Records from a data source:
┏━━

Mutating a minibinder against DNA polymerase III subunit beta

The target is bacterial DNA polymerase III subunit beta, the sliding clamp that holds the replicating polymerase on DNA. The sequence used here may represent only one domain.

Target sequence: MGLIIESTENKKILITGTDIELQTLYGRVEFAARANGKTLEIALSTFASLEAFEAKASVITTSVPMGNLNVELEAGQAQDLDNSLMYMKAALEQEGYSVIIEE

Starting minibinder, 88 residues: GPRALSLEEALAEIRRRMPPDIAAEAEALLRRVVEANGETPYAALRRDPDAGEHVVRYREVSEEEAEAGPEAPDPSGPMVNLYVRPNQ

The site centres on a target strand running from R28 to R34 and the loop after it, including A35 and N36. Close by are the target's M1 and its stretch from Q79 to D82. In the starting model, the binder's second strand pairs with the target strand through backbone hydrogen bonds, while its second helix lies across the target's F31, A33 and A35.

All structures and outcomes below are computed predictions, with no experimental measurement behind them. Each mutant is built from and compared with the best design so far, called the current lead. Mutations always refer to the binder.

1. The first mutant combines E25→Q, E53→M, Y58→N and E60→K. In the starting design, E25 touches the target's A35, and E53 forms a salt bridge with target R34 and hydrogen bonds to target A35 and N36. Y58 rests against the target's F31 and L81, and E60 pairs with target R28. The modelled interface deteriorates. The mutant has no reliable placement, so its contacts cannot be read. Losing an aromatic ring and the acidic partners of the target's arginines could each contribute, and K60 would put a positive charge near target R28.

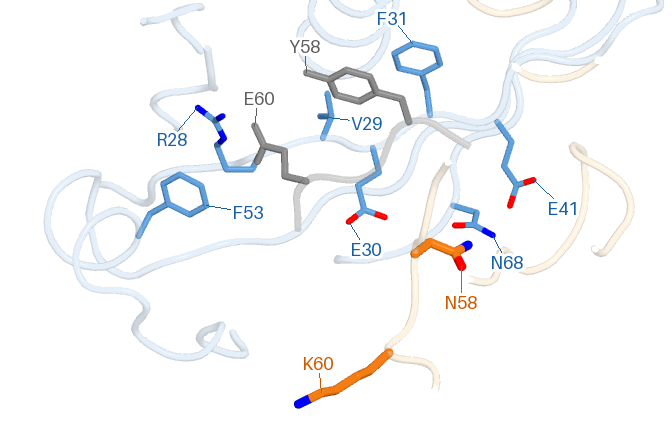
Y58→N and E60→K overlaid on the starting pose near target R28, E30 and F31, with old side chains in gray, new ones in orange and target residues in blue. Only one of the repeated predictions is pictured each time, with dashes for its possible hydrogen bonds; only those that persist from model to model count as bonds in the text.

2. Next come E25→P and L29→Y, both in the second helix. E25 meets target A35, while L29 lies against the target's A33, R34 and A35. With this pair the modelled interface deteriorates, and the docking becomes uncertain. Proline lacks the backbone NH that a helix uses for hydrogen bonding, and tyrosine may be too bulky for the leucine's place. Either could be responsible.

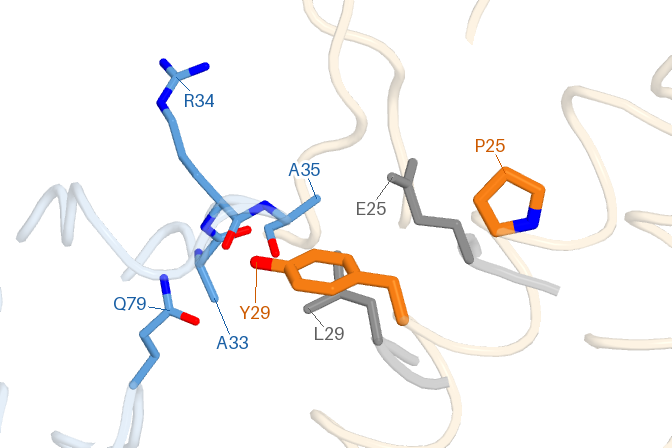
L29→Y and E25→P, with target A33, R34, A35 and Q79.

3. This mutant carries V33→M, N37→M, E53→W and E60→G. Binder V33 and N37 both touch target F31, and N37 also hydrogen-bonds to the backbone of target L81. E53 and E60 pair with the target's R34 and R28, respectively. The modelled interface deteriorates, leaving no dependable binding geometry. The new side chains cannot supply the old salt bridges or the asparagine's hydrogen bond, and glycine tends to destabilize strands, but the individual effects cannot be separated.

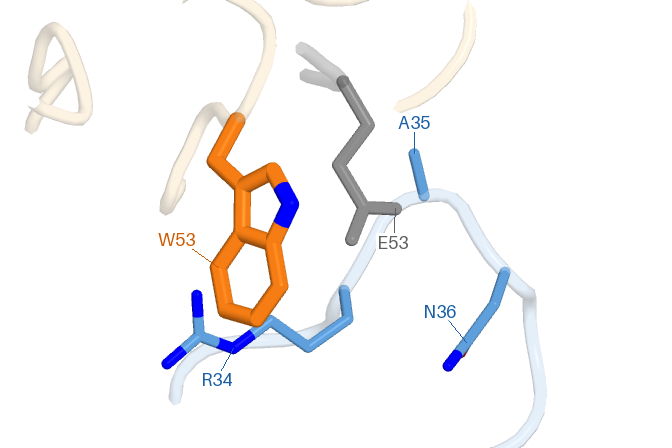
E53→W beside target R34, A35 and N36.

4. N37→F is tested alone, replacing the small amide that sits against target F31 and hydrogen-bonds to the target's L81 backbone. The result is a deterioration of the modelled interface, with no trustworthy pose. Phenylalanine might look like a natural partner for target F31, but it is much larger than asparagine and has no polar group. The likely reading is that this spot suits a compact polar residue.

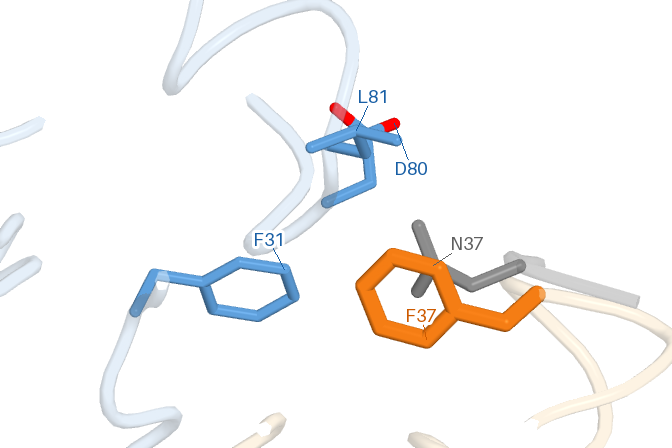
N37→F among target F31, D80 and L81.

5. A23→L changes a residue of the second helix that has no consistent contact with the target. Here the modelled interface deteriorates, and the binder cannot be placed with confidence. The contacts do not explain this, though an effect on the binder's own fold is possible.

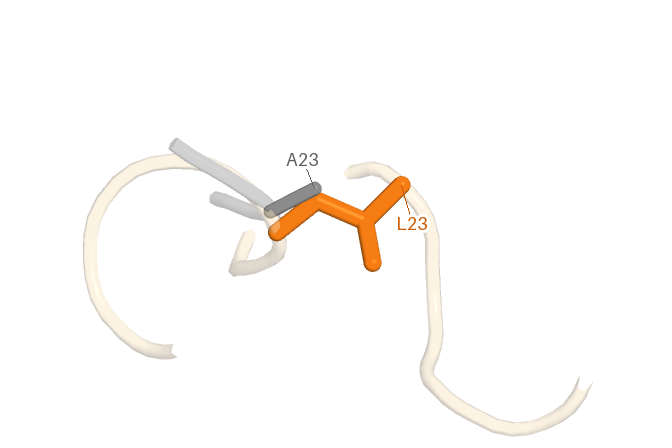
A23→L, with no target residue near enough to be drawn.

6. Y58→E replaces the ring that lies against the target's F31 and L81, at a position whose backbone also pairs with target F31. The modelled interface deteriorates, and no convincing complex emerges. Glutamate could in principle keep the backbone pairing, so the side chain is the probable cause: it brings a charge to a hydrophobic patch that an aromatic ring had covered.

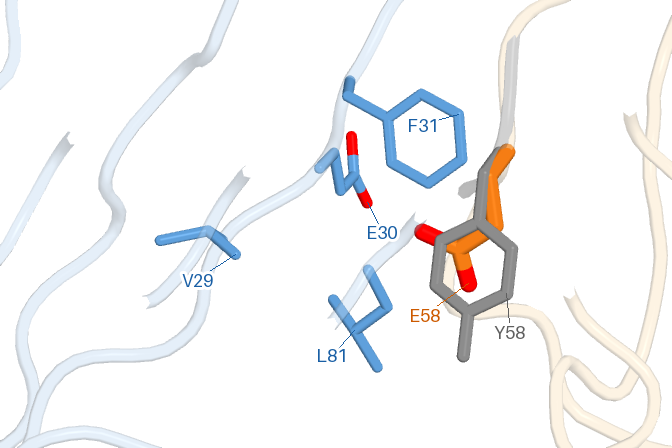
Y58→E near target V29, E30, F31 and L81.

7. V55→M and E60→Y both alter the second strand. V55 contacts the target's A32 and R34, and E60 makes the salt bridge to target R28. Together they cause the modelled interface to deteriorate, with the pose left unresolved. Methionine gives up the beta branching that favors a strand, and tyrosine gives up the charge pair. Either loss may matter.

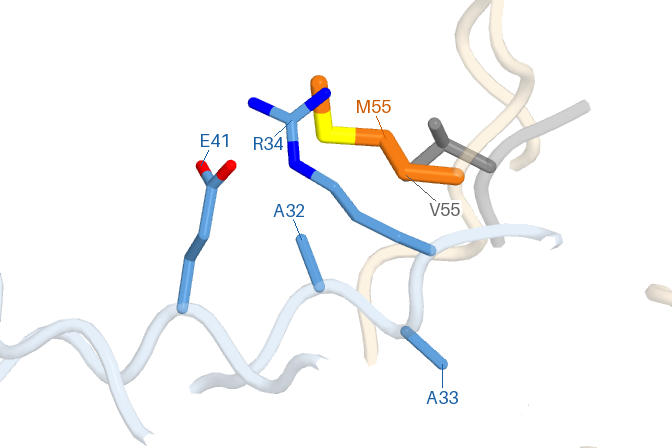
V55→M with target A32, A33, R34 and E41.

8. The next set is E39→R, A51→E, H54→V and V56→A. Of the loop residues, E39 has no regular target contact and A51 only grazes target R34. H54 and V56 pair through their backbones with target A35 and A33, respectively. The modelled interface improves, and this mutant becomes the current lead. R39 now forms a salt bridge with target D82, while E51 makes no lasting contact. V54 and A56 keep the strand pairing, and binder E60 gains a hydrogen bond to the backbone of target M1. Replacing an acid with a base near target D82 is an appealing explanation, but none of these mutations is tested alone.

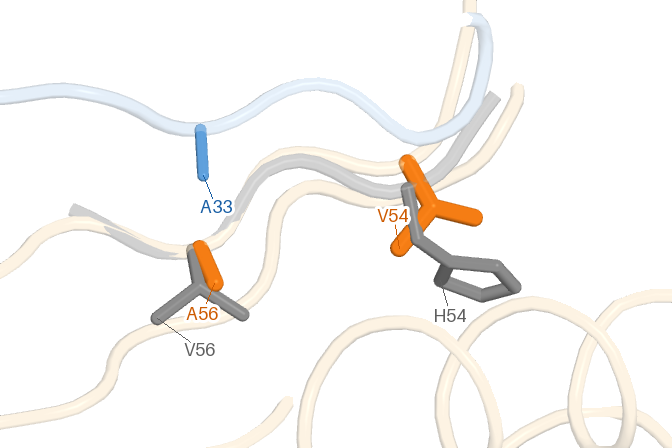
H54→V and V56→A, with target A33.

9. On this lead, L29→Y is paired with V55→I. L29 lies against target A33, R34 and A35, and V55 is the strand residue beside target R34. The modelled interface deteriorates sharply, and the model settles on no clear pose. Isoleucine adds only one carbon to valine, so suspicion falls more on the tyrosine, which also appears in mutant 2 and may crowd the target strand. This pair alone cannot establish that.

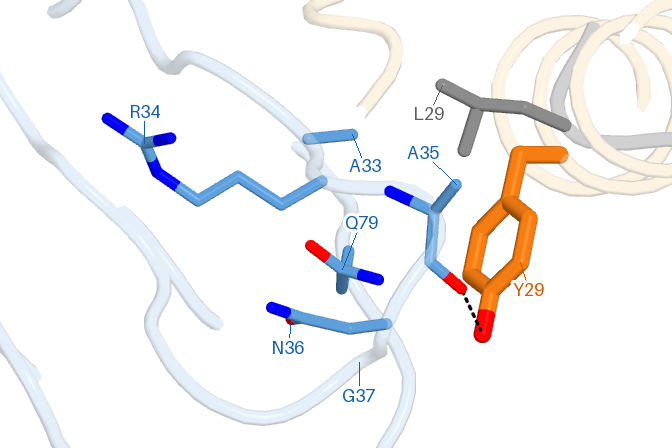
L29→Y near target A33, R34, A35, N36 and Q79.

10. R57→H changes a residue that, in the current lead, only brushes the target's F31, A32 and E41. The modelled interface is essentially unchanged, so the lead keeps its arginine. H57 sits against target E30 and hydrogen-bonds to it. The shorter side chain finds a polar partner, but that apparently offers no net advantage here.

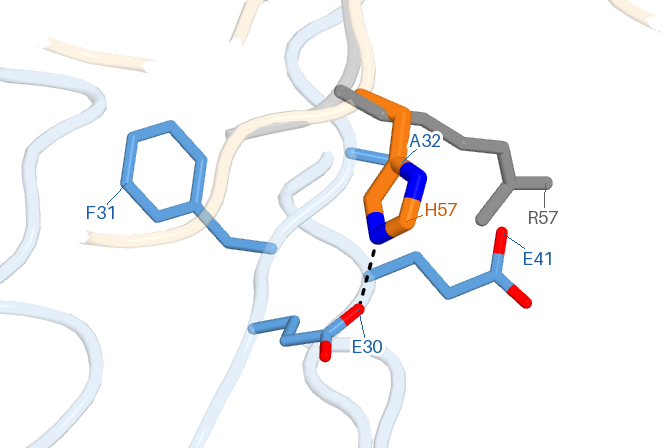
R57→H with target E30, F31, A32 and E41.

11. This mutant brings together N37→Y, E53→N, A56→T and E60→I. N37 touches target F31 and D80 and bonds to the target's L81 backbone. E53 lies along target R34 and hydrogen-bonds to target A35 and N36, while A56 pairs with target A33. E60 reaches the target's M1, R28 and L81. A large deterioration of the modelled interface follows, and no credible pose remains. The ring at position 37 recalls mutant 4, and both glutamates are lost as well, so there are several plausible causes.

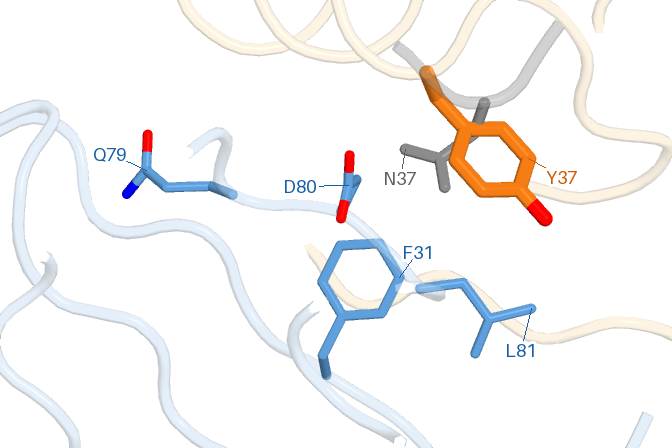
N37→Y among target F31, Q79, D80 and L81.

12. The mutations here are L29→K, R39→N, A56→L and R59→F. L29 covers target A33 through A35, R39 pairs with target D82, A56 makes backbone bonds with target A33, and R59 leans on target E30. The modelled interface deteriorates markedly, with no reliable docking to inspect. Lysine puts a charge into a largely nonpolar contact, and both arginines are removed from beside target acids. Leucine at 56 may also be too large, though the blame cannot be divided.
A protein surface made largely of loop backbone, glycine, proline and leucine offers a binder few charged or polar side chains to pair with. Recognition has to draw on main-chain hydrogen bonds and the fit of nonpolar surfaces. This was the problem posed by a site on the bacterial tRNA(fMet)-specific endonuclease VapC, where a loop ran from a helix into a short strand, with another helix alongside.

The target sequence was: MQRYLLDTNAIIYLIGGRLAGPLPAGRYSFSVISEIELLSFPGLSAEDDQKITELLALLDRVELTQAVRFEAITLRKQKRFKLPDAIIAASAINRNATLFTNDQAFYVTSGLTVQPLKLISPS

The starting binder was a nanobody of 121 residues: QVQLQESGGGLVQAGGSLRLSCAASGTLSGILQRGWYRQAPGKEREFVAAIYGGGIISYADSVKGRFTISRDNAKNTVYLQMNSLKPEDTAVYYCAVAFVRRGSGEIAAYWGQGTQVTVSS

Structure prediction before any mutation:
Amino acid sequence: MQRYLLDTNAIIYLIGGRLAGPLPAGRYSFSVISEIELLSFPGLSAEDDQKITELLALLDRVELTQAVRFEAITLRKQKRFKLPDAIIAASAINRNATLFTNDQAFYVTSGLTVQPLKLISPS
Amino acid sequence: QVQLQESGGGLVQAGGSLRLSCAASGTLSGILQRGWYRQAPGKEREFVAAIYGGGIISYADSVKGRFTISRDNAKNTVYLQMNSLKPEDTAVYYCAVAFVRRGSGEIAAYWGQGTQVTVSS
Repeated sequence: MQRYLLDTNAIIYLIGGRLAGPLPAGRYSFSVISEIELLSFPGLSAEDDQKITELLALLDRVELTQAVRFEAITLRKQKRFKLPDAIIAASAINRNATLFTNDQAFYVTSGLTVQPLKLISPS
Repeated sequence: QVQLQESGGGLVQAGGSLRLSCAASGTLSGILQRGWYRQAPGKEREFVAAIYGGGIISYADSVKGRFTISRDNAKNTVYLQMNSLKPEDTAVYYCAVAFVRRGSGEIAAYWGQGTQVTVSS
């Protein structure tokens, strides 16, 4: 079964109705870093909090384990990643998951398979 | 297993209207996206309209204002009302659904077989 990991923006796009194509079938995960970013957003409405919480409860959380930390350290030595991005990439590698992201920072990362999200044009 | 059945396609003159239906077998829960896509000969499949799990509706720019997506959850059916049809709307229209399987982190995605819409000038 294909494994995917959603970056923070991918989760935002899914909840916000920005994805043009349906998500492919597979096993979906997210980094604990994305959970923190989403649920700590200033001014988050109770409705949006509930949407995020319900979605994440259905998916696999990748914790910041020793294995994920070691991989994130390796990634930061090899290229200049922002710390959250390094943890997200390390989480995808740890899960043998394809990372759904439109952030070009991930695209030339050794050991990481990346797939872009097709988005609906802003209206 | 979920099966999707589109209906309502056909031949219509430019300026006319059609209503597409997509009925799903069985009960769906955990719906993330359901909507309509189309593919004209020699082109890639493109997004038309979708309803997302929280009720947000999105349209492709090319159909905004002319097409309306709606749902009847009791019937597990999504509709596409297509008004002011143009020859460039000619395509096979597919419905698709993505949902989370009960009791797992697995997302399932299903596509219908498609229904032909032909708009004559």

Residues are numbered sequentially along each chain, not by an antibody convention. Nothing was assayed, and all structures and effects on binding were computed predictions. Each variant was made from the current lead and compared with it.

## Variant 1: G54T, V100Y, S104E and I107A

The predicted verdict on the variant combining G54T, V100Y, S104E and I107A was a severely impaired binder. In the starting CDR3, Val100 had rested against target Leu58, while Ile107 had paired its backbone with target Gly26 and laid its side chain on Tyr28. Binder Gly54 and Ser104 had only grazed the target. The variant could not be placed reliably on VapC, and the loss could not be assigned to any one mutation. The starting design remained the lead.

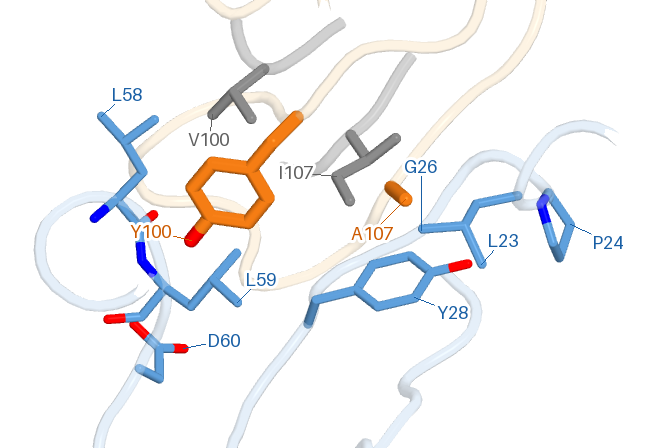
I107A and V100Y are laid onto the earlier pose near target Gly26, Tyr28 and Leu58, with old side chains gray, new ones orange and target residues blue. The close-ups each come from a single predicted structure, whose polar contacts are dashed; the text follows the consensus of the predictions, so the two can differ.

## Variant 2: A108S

┗━━

Exercise details: Work through the entries, filtering for the string "minibinder", and copy each line that holds it.

Response below:
Mutating a minibinder against DNA polymerase III subunit beta
Starting minibinder, 88 residues: GPRALSLEEALAEIRRRMPPDIAAEAEALLRRVVEANGETPYAALRRDPDAGEHVVRYREVSEEEAEAGPEAPDPSGPMVNLYVRPNQ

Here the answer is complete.